Records from a data collection
━━━━━━

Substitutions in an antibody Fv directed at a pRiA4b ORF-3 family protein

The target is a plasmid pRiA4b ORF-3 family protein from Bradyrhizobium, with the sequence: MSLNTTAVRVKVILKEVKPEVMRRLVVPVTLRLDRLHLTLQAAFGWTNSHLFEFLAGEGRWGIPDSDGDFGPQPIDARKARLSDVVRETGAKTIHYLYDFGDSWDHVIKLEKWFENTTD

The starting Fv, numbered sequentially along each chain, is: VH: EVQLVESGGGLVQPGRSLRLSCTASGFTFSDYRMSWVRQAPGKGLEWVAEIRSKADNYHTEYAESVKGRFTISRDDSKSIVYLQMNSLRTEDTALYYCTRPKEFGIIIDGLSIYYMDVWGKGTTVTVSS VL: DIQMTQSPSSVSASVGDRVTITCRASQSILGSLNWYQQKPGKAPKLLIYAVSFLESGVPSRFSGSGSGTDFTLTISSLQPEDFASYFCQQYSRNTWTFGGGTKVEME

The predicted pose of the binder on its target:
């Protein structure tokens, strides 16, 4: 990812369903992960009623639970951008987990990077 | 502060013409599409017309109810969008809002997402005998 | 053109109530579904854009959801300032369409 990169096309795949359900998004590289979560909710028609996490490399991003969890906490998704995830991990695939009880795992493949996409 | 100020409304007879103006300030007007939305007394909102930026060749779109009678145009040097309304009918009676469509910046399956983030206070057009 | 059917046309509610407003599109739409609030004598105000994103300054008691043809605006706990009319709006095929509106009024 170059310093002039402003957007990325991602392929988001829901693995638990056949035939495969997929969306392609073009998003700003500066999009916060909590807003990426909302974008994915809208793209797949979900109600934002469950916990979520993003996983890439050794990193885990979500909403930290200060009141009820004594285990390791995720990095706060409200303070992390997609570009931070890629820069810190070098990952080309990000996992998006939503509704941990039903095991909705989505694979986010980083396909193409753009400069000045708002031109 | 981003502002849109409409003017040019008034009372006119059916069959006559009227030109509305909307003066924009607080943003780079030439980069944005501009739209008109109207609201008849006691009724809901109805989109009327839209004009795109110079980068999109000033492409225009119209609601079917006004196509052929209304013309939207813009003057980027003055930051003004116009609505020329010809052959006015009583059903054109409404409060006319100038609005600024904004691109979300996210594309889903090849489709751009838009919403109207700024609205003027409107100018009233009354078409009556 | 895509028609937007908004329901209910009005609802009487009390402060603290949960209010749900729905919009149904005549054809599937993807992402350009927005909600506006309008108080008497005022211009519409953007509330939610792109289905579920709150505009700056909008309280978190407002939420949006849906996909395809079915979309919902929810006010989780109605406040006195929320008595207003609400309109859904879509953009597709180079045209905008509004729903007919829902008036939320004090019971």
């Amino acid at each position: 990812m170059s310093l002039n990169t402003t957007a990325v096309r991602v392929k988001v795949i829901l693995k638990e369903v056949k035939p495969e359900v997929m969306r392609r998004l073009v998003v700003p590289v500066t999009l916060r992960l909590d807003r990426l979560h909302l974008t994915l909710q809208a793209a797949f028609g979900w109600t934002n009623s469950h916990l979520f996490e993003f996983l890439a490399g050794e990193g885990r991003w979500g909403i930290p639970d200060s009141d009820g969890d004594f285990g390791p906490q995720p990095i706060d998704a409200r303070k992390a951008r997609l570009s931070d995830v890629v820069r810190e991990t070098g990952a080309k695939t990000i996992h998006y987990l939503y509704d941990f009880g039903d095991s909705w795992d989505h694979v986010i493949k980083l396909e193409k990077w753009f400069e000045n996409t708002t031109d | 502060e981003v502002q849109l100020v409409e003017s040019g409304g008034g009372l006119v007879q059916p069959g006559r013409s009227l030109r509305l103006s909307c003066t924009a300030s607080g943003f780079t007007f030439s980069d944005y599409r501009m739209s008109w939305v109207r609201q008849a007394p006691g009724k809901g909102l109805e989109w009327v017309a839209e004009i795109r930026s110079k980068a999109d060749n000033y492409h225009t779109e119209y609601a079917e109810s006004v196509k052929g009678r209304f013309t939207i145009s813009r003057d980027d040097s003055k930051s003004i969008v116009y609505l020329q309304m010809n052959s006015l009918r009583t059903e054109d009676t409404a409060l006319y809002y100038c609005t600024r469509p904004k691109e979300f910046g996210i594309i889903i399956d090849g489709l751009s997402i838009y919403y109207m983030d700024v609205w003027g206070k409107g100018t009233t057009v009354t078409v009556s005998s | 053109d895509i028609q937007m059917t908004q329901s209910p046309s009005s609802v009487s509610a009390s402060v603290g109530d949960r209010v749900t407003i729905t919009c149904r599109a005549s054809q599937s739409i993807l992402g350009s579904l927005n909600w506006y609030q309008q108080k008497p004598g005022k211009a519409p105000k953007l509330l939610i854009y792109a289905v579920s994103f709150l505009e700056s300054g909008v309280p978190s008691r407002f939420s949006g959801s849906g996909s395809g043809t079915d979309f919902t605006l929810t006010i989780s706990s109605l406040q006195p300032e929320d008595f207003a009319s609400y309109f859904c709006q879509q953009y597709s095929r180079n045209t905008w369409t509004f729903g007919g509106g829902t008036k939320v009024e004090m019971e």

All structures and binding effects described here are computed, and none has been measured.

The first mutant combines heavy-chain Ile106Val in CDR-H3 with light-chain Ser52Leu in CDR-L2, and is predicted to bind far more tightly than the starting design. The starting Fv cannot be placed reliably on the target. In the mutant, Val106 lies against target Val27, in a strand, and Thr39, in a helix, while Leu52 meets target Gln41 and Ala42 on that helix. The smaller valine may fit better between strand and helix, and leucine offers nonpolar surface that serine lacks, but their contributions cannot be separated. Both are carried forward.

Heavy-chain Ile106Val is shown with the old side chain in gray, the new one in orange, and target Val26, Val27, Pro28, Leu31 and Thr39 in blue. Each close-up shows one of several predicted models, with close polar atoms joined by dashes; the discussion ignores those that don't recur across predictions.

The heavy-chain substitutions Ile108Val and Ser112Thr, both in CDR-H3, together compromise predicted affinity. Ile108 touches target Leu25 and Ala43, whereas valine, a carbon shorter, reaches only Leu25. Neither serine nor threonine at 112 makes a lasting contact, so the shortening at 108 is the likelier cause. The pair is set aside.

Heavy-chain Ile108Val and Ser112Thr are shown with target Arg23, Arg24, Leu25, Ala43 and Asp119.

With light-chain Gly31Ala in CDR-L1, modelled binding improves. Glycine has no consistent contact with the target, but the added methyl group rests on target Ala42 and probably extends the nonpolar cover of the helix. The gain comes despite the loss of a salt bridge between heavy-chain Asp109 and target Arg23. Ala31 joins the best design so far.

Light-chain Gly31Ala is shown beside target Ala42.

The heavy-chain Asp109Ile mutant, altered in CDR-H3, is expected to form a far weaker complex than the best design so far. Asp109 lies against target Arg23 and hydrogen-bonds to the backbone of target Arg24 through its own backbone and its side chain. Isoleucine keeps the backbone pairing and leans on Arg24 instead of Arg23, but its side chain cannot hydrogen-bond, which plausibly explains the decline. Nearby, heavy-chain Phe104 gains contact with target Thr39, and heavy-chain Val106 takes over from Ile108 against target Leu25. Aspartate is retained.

━━━━━━

Return all of the entries exactly as written.

Substitutions in an antibody Fv directed at a pRiA4b ORF-3 family protein

The target is a plasmid pRiA4b ORF-3 family protein from Bradyrhizobium, with the sequence: MSLNTTAVRVKVILKEVKPEVMRRLVVPVTLRLDRLHLTLQAAFGWTNSHLFEFLAGEGRWGIPDSDGDFGPQPIDARKARLSDVVRETGAKTIHYLYDFGDSWDHVIKLEKWFENTTD

The starting Fv, numbered sequentially along each chain, is: VH: EVQLVESGGGLVQPGRSLRLSCTASGFTFSDYRMSWVRQAPGKGLEWVAEIRSKADNYHTEYAESVKGRFTISRDDSKSIVYLQMNSLRTEDTALYYCTRPKEFGIIIDGLSIYYMDVWGKGTTVTVSS VL: DIQMTQSPSSVSASVGDRVTITCRASQSILGSLNWYQQKPGKAPKLLIYAVSFLESGVPSRFSGSGSGTDFTLTISSLQPEDFASYFCQQYSRNTWTFGGGTKVEME

The predicted pose of the binder on its target:
């Protein structure tokens, strides 16, 4: 990812369903992960009623639970951008987990990077 | 502060013409599409017309109810969008809002997402005998 | 053109109530579904854009959801300032369409 990169096309795949359900998004590289979560909710028609996490490399991003969890906490998704995830991990695939009880795992493949996409 | 100020409304007879103006300030007007939305007394909102930026060749779109009678145009040097309304009918009676469509910046399956983030206070057009 | 059917046309509610407003599109739409609030004598105000994103300054008691043809605006706990009319709006095929509106009024 170059310093002039402003957007990325991602392929988001829901693995638990056949035939495969997929969306392609073009998003700003500066999009916060909590807003990426909302974008994915809208793209797949979900109600934002469950916990979520993003996983890439050794990193885990979500909403930290200060009141009820004594285990390791995720990095706060409200303070992390997609570009931070890629820069810190070098990952080309990000996992998006939503509704941990039903095991909705989505694979986010980083396909193409753009400069000045708002031109 | 981003502002849109409409003017040019008034009372006119059916069959006559009227030109509305909307003066924009607080943003780079030439980069944005501009739209008109109207609201008849006691009724809901109805989109009327839209004009795109110079980068999109000033492409225009119209609601079917006004196509052929209304013309939207813009003057980027003055930051003004116009609505020329010809052959006015009583059903054109409404409060006319100038609005600024904004691109979300996210594309889903090849489709751009838009919403109207700024609205003027409107100018009233009354078409009556 | 895509028609937007908004329901209910009005609802009487009390402060603290949960209010749900729905919009149904005549054809599937993807992402350009927005909600506006309008108080008497005022211009519409953007509330939610792109289905579920709150505009700056909008309280978190407002939420949006849906996909395809079915979309919902929810006010989780109605406040006195929320008595207003609400309109859904879509953009597709180079045209905008509004729903007919829902008036939320004090019971």
């Amino acid at each position: 990812m170059s310093l002039n990169t402003t957007a990325v096309r991602v392929k988001v795949i829901l693995k638990e369903v056949k035939p495969e359900v997929m969306r392609r998004l073009v998003v700003p590289v500066t999009l916060r992960l909590d807003r990426l979560h909302l974008t994915l909710q809208a793209a797949f028609g979900w109600t934002n009623s469950h916990l979520f996490e993003f996983l890439a490399g050794e990193g885990r991003w979500g909403i930290p639970d200060s009141d009820g969890d004594f285990g390791p906490q995720p990095i706060d998704a409200r303070k992390a951008r997609l570009s931070d995830v890629v820069r810190e991990t070098g990952a080309k695939t990000i996992h998006y987990l939503y509704d941990f009880g039903d095991s909705w795992d989505h694979v986010i493949k980083l396909e193409k990077w753009f400069e000045n996409t708002t031109d | 502060e981003v502002q849109l100020v409409e003017s040019g409304g008034g009372l006119v007879q059916p069959g006559r013409s009227l030109r509305l103006s909307c003066t924009a300030s607080g943003f780079t007007f030439s980069d944005y599409r501009m739209s008109w939305v109207r609201q008849a007394p006691g009724k809901g909102l109805e989109w009327v017309a839209e004009i795109r930026s110079k980068a999109d060749n000033y492409h225009t779109e119209y609601a079917e109810s006004v196509k052929g009678r209304f013309t939207i145009s813009r003057d980027d040097s003055k930051s003004i969008v116009y609505l020329q309304m010809n052959s006015l009918r009583t059903e054109d009676t409404a409060l006319y809002y100038c609005t600024r469509p904004k691109e979300f910046g996210i594309i889903i399956d090849g489709l751009s997402i838009y919403y109207m983030d700024v609205w003027g206070k409107g100018t009233t057009v009354t078409v009556s005998s | 053109d895509i028609q937007m059917t908004q329901s209910p046309s009005s609802v009487s509610a009390s402060v603290g109530d949960r209010v749900t407003i729905t919009c149904r599109a005549s054809q599937s739409i993807l992402g350009s579904l927005n909600w506006y609030q309008q108080k008497p004598g005022k211009a519409p105000k953007l509330l939610i854009y792109a289905v579920s994103f709150l505009e700056s300054g909008v309280p978190s008691r407002f939420s949006g959801s849906g996909s395809g043809t079915d979309f919902t605006l929810t006010i989780s706990s109605l406040q006195p300032e929320d008595f207003a009319s609400y309109f859904c709006q879509q953009y597709s095929r180079n045209t905008w369409t509004f729903g007919g509106g829902t008036k939320v009024e004090m019971e």

All structures and binding effects described here are computed, and none has been measured.

The first mutant combines heavy-chain Ile106Val in CDR-H3 with light-chain Ser52Leu in CDR-L2, and is predicted to bind far more tightly than the starting design. The starting Fv cannot be placed reliably on the target. In the mutant, Val106 lies against target Val27, in a strand, and Thr39, in a helix, while Leu52 meets target Gln41 and Ala42 on that helix. The smaller valine may fit better between strand and helix, and leucine offers nonpolar surface that serine lacks, but their contributions cannot be separated. Both are carried forward.

Heavy-chain Ile106Val is shown with the old side chain in gray, the new one in orange, and target Val26, Val27, Pro28, Leu31 and Thr39 in blue. Each close-up shows one of several predicted models, with close polar atoms joined by dashes; the discussion ignores those that don't recur across predictions.

The heavy-chain substitutions Ile108Val and Ser112Thr, both in CDR-H3, together compromise predicted affinity. Ile108 touches target Leu25 and Ala43, whereas valine, a carbon shorter, reaches only Leu25. Neither serine nor threonine at 112 makes a lasting contact, so the shortening at 108 is the likelier cause. The pair is set aside.

Heavy-chain Ile108Val and Ser112Thr are shown with target Arg23, Arg24, Leu25, Ala43 and Asp119.

With light-chain Gly31Ala in CDR-L1, modelled binding improves. Glycine has no consistent contact with the target, but the added methyl group rests on target Ala42 and probably extends the nonpolar cover of the helix. The gain comes despite the loss of a salt bridge between heavy-chain Asp109 and target Arg23. Ala31 joins the best design so far.

Light-chain Gly31Ala is shown beside target Ala42.

The heavy-chain Asp109Ile mutant, altered in CDR-H3, is expected to form a far weaker complex than the best design so far. Asp109 lies against target Arg23 and hydrogen-bonds to the backbone of target Arg24 through its own backbone and its side chain. Isoleucine keeps the backbone pairing and leans on Arg24 instead of Arg23, but its side chain cannot hydrogen-bond, which plausibly explains the decline. Nearby, heavy-chain Phe104 gains contact with target Thr39, and heavy-chain Val106 takes over from Ile108 against target Leu25. Aspartate is retained.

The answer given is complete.